You bet it is. For decades regional centres trailed the major cities with weaker price growth and an oversupply of rental space
But two key factors have the potential to change the story. Firstly, prohibitive prices in the major cities have underpinned price rises in regional centres, and secondly, the practice of working from home (often in regional centres) remains surprisingly resilient.
In fact the exodus from offices in city CBDs is plain to see in the most recent commercial property data.
Office property is now in a deep slump, with recession-like vacancy rates of more than 20 per cent in some districts.
It seems a significant amount of those empty desks in the city centre once belonged to workers, who are now in so-called so-called sweet spots. These are the towns where you can live affordably but commute to a day job in the city.
Key centres include the Sunshine Coast and the Gold Coast in Queensland; Newcastle and Wollongong in New South Wales; and Geelong, Bendigo and Ballarat in Victoria.
As Lawless suggests: “Property values in Australia’s combined regions are outperforming the combined capital cities despite the normalisation of international migration trends, affordability challenges and a reduction in borrowing capacity amid higher interest rates.”
In the three months to the end of December, dwelling values in regional Australia rose by 1.2 per cent while capital cities were running at 1 per cent over the same period.

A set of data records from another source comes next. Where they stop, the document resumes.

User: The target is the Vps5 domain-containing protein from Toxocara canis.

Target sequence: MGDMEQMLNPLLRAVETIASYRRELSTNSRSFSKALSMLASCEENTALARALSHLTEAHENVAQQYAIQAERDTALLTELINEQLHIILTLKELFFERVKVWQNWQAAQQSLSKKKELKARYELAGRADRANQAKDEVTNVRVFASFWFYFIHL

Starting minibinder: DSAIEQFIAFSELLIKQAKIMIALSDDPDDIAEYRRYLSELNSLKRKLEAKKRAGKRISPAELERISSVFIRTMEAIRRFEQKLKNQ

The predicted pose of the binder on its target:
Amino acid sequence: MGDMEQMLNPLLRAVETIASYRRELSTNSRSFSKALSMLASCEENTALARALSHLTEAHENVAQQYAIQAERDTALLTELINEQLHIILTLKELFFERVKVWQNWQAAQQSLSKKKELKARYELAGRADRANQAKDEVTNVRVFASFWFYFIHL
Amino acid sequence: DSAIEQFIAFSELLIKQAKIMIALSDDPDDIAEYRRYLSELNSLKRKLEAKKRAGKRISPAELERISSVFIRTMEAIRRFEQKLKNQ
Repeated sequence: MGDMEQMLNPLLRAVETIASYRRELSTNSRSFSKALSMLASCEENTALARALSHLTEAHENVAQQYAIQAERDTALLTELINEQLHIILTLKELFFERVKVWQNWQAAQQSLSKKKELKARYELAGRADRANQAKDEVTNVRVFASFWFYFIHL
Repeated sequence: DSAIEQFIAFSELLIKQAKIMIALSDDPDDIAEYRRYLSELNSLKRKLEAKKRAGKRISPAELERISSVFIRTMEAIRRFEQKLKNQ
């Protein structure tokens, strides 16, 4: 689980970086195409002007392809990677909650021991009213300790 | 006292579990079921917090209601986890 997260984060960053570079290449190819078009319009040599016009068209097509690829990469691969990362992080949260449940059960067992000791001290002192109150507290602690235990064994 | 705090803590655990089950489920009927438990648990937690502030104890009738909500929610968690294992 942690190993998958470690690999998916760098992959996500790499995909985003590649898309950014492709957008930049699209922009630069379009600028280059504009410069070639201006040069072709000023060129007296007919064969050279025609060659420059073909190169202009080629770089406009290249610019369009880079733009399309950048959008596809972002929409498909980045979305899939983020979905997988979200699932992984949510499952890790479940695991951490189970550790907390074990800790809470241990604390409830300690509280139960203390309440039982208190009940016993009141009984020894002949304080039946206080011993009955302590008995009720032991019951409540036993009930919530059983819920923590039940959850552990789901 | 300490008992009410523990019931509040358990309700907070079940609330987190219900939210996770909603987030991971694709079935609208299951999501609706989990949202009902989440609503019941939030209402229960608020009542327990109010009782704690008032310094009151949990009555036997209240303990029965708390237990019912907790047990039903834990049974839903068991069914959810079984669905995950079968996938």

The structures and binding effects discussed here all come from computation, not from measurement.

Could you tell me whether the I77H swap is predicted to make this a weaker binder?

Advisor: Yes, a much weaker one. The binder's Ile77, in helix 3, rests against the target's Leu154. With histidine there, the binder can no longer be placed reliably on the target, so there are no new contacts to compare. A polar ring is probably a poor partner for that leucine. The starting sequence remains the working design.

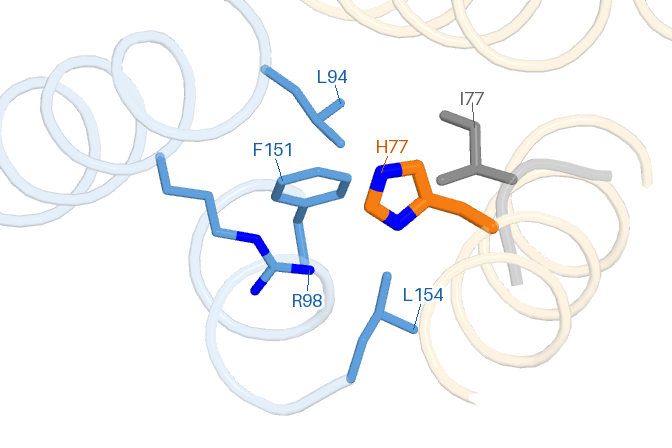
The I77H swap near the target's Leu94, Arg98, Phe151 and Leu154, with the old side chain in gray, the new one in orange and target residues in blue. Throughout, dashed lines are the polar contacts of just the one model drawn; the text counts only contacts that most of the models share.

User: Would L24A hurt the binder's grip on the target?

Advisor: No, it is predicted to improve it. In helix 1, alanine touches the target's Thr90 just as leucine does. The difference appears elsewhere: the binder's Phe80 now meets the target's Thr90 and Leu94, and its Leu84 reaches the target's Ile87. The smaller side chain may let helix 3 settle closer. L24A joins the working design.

So what happens next? Certainly the metropolitan districts look as if they will continue to set a low bar. Major players in the property market are already revising downwards their expectations for prices in the months ahead as interest rates have stalled at current levels.
A handful of forecasters have put out warnings that prices could be at their softest in the major cities rather than in regional centres over the months ahead.
ANZ just downgraded its forecast for the nation’s two biggest cities – but the bank left its nationwide forecasts unchanged at a 5-6 per cent increase. ANZ now forecasts that Sydney – which it had pencilled in for 6-7 per cent price growth – is set to lift at 5-6 per cent and Melbourne – which had been 3-4 per cent – is now looking at 2-3 per cent.
The outpacing of the city centre residential markets by regional centres is also clear in rental data, where regional rents rose 2.3 per cent over the period while capital city rents to by 2.1 per cent – though yields in regional property are often skewed by changes in highly volatile mining towns.
“It’s early days and we can’t know just yet – but the share of people who are willing to live outside the major cities and commute has clearly changed. It’s a period of experimentation,” says Adelaide Timbrell, senior economist at ANZ Research.
Lawless at CoreLogic adds: “There is likely to be a legacy of Covid with remote working at least partially embedded in workplace policies, however it’s unclear how work from home policies will evolve over time.”
For home buyers and investors the question is whether regional prices can continue to rise? Are we looking at a structural change in the market?
Terry Rawnsley, director of planning and infrastructure economics at KPMG, says: “I think it is structural and it’s going to keep happening until we see a convergence of prices between the regionals and cities. That is going to take a while, one thing we learnt in Covid was that people were willing to commute. Now we see people willing to commute for two and a half hours if they are only going into the city when it’s necessary.”